I am analysis RNAseq data using salmon quant to get TPM value, i used the cDNA file as reference transcriptome for my bacteria (sinorhizobium meliloti strain 1021) but salmon quant does not work(378 & 400 in my shared history), i tried salmon
quant with another cDNA file and worked (356 in my shared history), but did not work with my bacteria cDNA, could you please what is the problem with this file?
i attached the link of bacteria cDNA in ENSEMBL Dataset:
Yes, we’ll need to see all of the data in place inside your history to offer specific advice. You can post the share link back here, then unshare once we are done.
This guide includes most of the technical details that we’ll be helping to review.
Some guesses: You mention the reference transcriptome, but not the reference annotation. You will want to use both at the Salmon step if the goal is to run a tool like DESeq2 after. The features in the annotation will have common identifiers with the transcriptome fasta – so be sure to check that is true and simplify the fasta > title lines as needed.
Also, most people do not need to include the reference genome at this stage. But you can share what you have and explain a bit more about your goals as we walk through some suggestions.
The tool is stating that it found two or more transcripts with the same sequence identifier. You should extract all the identifiers and count them up to find the duplicates. Then make adjustments. Don’t forget to also update your transcripts-to-genes mapping data too, or you will run into more problems with downstream steps.
Then this recent post has more about Salmon in general.
What to do from here
Double check that you do not have any sequences in your transcriptome that have the same name: the tool thinks that you have at least one duplicate, so at a minimum that needs to be solved.
Consider incorporating reference annotation at the Salmon step. You will need that “transcript-to-gene” mapping file when using DESeq2 later anyway.

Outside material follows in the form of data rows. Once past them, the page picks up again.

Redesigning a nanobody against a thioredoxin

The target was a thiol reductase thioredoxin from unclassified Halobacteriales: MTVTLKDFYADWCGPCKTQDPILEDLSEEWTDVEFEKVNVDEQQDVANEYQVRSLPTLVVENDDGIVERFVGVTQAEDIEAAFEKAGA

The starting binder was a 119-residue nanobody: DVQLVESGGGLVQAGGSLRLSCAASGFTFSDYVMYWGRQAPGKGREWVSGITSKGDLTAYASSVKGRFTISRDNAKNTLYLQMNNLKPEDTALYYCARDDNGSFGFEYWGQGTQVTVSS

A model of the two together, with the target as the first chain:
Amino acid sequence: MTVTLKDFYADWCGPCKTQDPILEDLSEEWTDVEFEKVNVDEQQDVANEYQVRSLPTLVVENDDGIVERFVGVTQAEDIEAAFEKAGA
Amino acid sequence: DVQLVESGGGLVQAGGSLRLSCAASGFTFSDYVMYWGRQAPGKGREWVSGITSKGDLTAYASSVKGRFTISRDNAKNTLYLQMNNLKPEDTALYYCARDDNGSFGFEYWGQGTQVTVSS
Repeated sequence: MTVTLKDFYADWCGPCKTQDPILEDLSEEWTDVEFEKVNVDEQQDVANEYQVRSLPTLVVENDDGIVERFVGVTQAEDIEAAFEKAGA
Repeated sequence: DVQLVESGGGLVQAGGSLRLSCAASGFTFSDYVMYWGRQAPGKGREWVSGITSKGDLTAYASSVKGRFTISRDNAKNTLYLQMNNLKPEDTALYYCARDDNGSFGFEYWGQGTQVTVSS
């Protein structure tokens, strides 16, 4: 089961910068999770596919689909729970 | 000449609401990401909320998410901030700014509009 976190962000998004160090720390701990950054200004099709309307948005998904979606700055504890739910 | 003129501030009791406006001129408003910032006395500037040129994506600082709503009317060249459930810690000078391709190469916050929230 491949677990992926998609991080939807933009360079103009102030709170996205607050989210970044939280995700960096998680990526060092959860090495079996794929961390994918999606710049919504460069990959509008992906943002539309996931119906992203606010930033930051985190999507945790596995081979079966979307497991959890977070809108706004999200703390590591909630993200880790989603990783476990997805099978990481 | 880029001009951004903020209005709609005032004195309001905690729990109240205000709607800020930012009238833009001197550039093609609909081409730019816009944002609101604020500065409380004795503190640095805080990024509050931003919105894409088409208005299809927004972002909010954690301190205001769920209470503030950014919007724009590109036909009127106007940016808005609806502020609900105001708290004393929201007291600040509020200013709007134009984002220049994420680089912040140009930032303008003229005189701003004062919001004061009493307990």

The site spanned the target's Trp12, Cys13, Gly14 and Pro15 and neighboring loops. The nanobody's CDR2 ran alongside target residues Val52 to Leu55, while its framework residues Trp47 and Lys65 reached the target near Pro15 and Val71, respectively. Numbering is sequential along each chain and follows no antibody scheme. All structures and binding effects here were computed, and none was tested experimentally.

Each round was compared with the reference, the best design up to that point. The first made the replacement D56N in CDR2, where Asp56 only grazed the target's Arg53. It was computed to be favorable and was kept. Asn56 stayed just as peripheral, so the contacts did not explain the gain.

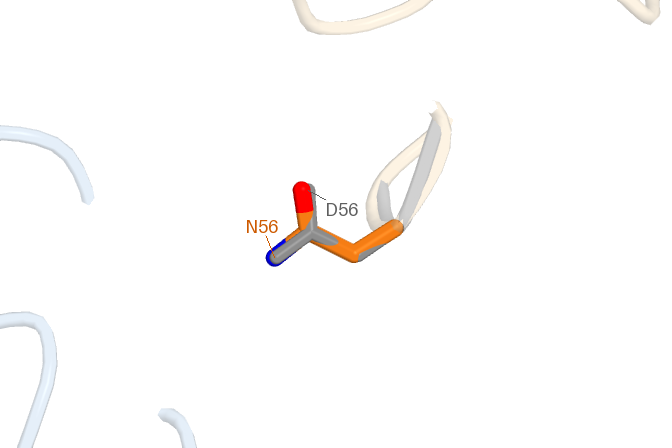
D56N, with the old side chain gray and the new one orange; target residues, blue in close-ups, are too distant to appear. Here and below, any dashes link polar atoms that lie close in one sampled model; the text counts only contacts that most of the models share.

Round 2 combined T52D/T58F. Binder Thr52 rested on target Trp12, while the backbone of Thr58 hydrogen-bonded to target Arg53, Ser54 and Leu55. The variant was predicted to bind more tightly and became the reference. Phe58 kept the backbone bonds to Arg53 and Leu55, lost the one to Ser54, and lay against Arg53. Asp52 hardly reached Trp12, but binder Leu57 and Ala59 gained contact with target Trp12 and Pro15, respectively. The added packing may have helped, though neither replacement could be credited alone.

Both forms have details about what the data is and how it is formatted, and we have prior Q&A about it, but please ask more questions if you get stuck.
You have been manipulating your fasta file already to create the hybrid transcriptome but if that wasn’t in Galaxy, I can let you know that you can do that in Galaxy, too! Converting to a tabular format, making changes, then converting back to fasta format is a pretty common way to do this. Your GTF or tabular transcripts-to-gene data is already tabular.